Today, at the end of our football practice (I am the head coach of 5-8 year olds) we rewarded the boys for their hard work by playing a game and having some fun. So we split into two groups. The losing group had to do push-ups, but instead of just that team doing that, the winning team came over to do them, too. They didn’t have to, they were not prompted to do it, but they decided to do it on their own. Instead of just watching them, they came over and joined in… and they had fun doing it. They were lifting each other up, they were winning and losing as a team.
The same goes if a player is struggling on a field, holding his head down, breathing heavy, having a hard time… we are teaching these young men to pick him up, to encourage to say: “I need you… The team needs you!”
The same goes with family dynamics… if mom is sick, dad has to step in. If dad is sick, mom will take over practices, etc. The same goes if one parent has to work late, you work together as a team… not resenting each other. The kids also have to understand this, and they too should step in to help. Maybe they are helping by reading books to the younger ones (Our Oldest Jack loves to read to his brothers and sister). Maybe they help with laundry. What ever it is, they need to treat their family as a team. We need to teach them to ask or offer to help, rather than being told to help.
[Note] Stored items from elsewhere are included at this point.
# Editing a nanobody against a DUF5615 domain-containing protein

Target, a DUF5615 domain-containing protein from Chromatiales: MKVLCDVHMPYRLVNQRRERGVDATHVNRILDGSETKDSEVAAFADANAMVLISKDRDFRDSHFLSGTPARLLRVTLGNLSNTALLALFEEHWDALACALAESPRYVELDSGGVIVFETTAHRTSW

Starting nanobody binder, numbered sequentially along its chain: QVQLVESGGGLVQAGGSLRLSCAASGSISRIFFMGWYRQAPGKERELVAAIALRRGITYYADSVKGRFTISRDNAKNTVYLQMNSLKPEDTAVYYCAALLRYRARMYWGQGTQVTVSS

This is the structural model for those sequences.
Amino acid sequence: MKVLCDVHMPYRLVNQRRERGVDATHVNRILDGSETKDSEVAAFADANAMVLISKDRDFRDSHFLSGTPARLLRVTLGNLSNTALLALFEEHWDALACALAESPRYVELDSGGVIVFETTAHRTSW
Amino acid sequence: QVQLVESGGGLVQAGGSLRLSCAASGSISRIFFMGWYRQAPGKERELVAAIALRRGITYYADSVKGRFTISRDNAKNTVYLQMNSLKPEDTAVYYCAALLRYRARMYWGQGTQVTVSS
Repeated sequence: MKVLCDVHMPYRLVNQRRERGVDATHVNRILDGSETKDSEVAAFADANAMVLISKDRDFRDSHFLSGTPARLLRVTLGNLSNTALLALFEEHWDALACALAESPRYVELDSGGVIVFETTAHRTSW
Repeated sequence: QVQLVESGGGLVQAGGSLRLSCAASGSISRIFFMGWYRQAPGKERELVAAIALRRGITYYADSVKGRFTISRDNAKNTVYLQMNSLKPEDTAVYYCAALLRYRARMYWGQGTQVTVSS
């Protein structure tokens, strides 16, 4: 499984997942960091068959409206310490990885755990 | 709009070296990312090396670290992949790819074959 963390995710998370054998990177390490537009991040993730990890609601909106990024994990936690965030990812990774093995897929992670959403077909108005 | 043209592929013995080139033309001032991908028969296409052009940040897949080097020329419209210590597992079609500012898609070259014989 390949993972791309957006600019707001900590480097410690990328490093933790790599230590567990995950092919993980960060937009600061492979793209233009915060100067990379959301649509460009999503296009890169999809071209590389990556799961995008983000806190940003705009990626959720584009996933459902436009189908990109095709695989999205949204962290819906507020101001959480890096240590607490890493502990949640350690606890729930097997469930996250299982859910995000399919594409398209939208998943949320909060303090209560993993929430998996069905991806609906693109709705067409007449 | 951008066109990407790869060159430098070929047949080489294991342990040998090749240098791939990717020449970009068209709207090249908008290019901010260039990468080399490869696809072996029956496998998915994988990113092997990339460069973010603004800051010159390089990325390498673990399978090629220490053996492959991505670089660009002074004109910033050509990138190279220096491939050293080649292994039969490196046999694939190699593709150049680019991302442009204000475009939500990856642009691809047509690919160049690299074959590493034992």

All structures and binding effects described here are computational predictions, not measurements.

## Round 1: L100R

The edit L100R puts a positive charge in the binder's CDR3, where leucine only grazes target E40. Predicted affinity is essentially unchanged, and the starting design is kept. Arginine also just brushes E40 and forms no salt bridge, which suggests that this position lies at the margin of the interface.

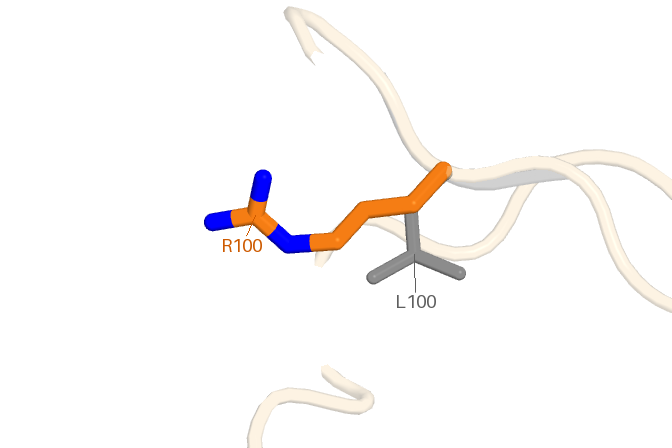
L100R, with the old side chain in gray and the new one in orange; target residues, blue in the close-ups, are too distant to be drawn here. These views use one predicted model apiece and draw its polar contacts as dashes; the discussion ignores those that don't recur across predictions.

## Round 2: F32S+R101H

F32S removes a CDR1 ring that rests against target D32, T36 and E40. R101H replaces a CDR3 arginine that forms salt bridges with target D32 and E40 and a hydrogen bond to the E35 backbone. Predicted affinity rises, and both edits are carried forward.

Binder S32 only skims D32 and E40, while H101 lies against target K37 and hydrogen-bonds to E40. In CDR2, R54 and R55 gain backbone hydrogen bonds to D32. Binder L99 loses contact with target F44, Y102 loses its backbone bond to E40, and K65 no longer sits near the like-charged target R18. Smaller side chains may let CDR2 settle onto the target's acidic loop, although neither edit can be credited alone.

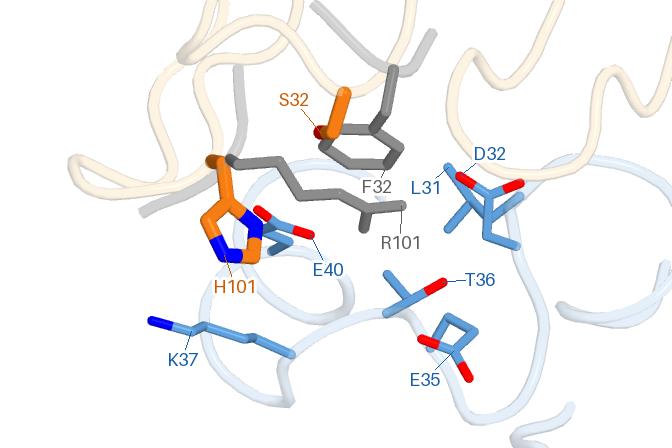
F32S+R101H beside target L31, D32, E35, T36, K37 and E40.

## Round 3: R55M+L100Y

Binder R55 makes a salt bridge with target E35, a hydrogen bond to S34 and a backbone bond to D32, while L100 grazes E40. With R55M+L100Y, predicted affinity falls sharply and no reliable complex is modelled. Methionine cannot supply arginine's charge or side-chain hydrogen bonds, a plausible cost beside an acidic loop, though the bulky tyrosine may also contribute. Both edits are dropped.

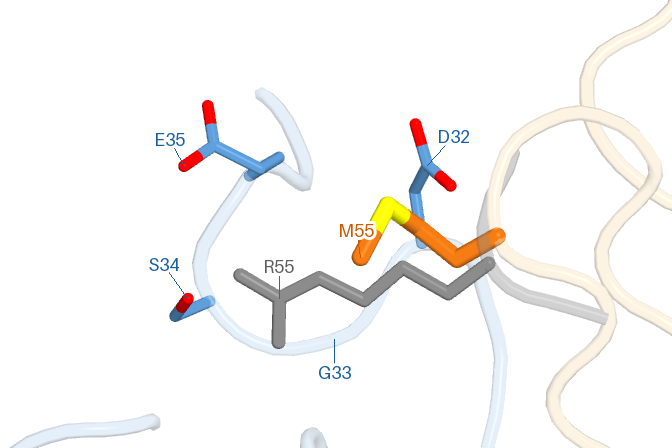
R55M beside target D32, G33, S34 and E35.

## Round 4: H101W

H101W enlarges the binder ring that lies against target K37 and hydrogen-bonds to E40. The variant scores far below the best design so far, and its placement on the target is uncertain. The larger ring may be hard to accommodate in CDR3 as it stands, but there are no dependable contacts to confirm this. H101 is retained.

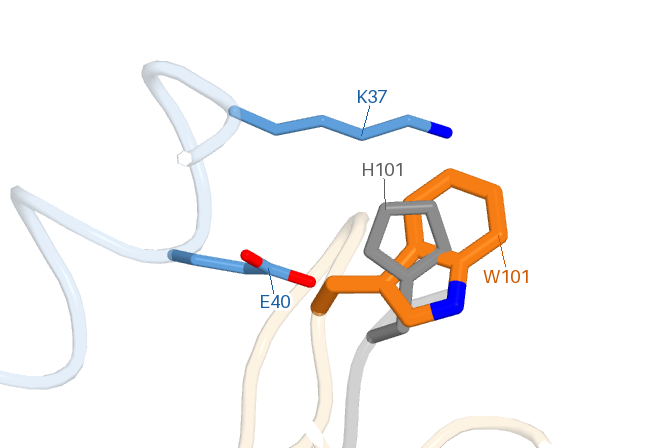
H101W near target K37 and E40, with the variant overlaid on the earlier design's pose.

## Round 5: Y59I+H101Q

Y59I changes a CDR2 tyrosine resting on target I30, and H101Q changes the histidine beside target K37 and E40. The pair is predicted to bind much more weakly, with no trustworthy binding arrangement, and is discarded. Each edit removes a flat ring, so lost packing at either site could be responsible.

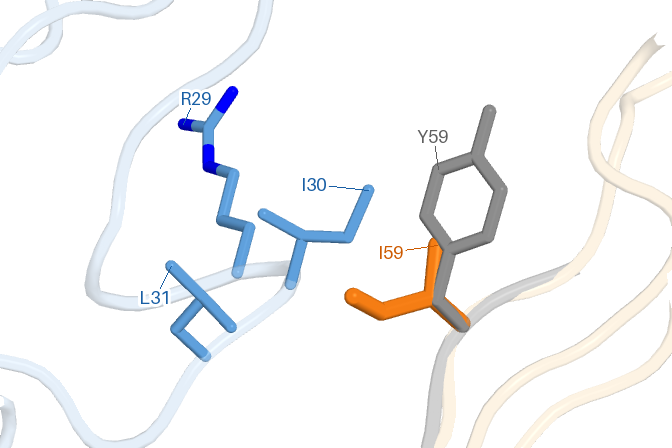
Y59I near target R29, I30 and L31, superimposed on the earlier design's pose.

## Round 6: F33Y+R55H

We need to teach them that they are part of a life long team that will always need them… FAMILY!
3 Team-building activities for your home or team:
1). When we run, the first ones to finish have to turn around and clap for the rest of the team. By the last runner, the rest of the team is cheering for them and encouraging them. Sometimes the ones that finish first run back to run beside the kids in the back of the pack. If you are in a family, you could do this with school work. The first one done helps the others. If someone is frustrated, the other kids offer tips and ideas to help. Remember, as parents we are not their only teachers, they learn a lot from their siblings.
2). Dinner time – everyone helps out. One sets the table, one gets the drinks, one gets the napkins, one cooks, one serves, etc… We all work to get food on the table. The same goes for cleaning up after dinner.
Take this onto the field- everyone helps unload equipment and set it up. Everyone breaks it down at the end.
3). If the kids want to play a game, they have to “pay for it”.
For football- the kids do up-downs, jumping jacks, push-ups, or run sprints. They have to cheer on other kids (this is a must).
At home- a special chore for a special treats. They encourage each other (example: “Good job sweeping your room. Mom will say it looks great.”)
Parents most important tip: Encouragement. Remember to tell them they did a “good job today at…” Kids of all ages like to hear that, I know I still do!